他在研究,在打算,想着要将那系统弄到手仔细研究,一窥背后的秘密,说不得便藏着更大的阴谋,更大的奥秘。
因为留下了苗珠的性命,楚渊对叶云洲看得更紧,生怕自己一个不慎,捧在手心里的宝贝就遭人算计谋取,因此偶尔也会给些所谓“好感”,致使那邪物不至于狗急跳墙。
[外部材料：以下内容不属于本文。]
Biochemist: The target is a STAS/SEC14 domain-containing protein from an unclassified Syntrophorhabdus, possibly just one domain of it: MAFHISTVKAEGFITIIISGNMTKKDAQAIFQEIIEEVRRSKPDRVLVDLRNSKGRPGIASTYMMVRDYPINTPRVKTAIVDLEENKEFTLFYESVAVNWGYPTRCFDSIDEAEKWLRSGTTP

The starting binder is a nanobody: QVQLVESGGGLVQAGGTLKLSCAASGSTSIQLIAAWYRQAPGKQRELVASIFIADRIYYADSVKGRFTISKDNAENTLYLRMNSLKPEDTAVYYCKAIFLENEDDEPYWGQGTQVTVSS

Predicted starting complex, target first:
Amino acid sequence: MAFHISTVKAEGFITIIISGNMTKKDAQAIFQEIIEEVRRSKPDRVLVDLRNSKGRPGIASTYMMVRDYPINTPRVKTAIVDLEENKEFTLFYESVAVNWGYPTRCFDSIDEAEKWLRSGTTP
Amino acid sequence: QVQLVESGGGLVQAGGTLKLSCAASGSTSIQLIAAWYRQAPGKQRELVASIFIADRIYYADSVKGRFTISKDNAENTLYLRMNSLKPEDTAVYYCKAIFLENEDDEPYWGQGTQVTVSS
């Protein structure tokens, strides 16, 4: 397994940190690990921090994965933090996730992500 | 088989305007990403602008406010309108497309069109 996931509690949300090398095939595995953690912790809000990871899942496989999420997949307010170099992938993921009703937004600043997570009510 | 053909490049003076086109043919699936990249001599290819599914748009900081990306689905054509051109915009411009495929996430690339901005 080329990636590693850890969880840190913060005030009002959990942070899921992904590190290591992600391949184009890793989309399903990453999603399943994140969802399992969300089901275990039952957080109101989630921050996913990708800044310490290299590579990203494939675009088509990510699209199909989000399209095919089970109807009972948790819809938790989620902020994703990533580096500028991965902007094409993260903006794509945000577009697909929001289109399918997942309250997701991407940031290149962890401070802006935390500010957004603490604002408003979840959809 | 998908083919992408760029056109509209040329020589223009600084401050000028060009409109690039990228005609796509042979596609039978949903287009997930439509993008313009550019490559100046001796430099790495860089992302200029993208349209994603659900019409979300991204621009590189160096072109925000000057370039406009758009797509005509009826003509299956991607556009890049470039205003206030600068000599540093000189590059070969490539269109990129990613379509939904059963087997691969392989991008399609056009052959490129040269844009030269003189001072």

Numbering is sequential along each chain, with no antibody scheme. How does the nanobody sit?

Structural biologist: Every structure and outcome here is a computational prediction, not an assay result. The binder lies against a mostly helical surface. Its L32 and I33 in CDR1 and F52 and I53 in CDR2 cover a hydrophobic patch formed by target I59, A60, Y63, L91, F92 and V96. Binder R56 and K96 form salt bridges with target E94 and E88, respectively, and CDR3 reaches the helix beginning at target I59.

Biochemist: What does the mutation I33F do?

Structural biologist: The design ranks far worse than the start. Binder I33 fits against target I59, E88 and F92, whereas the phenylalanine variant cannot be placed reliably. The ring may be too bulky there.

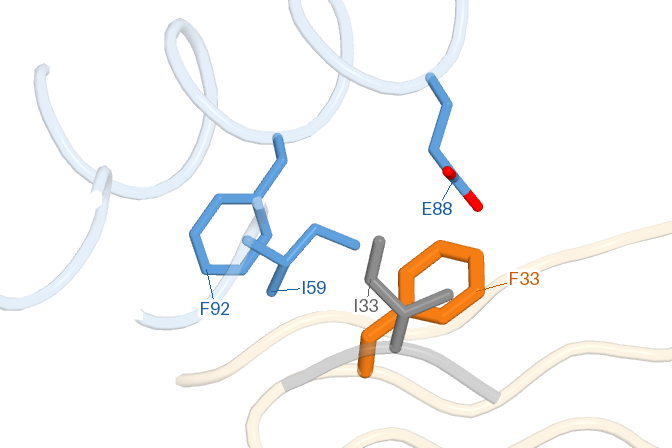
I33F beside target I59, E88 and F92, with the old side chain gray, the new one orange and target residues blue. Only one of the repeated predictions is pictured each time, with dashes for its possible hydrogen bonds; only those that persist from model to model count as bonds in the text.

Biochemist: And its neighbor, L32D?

这一次回凡间斩尘缘,也是在将那邪物逼得差不多之后,做下的决定。
只要不出意外,这次之后,他便能得知,那所谓的系统,究竟是什么东西。
他挑拣了些可以说的告知了叶云洲,但叶云洲颇不以为然,还满心觉得他的小师妹天真纯善。
向宗门申请后,楚渊和叶云洲离开了仙门,踏入凡尘。
他让叶云洲隐去身形,以免被苗珠发觉,引起防备。
背后还跟着个鬼鬼祟祟的苗珠。
【系统,剩下的积分还够吗?】愈偃
系统:【够的,不过需要宿主全部的积分,请问宿主确定要构建幻境副本吗?】
苗珠狠狠心:【要,把楚渊十四岁那年被测出灵根的事给我抹了,就让他一直当个罪奴,再给我安排个好身份,我就不信了,这样还攻略不下他?】
系统应了一声,开始用数据计算每一个小细节,开始构建。
苗珠跟在楚渊身后,选了一个合适的时机,释放了幻境。
楚渊早就准备,因此在恍惚时也不意外,只是冷笑一声,紧接着就被迫拉入了幻境。
叶云洲没什么防备,但他已经是化神期,受到影响较小,可也敏锐地发觉了楚渊被扯进某个类似幻境的所在,皱了眉,跟了进去。
边境。
深夜里,楚渊睁开眼睛,从狭小的木床上翻身坐了起来。
他低头瞧自己的手心,一阵奇异之感升起,似乎不该是这样不过一会,他就把这念头抛了开来。
楚渊,丞相府嫡长子,在七岁那年被抄家后贬到边疆,如今已经过去了十四个年头,他依然是罪奴之身。
没什么不对的,这便是他的人生。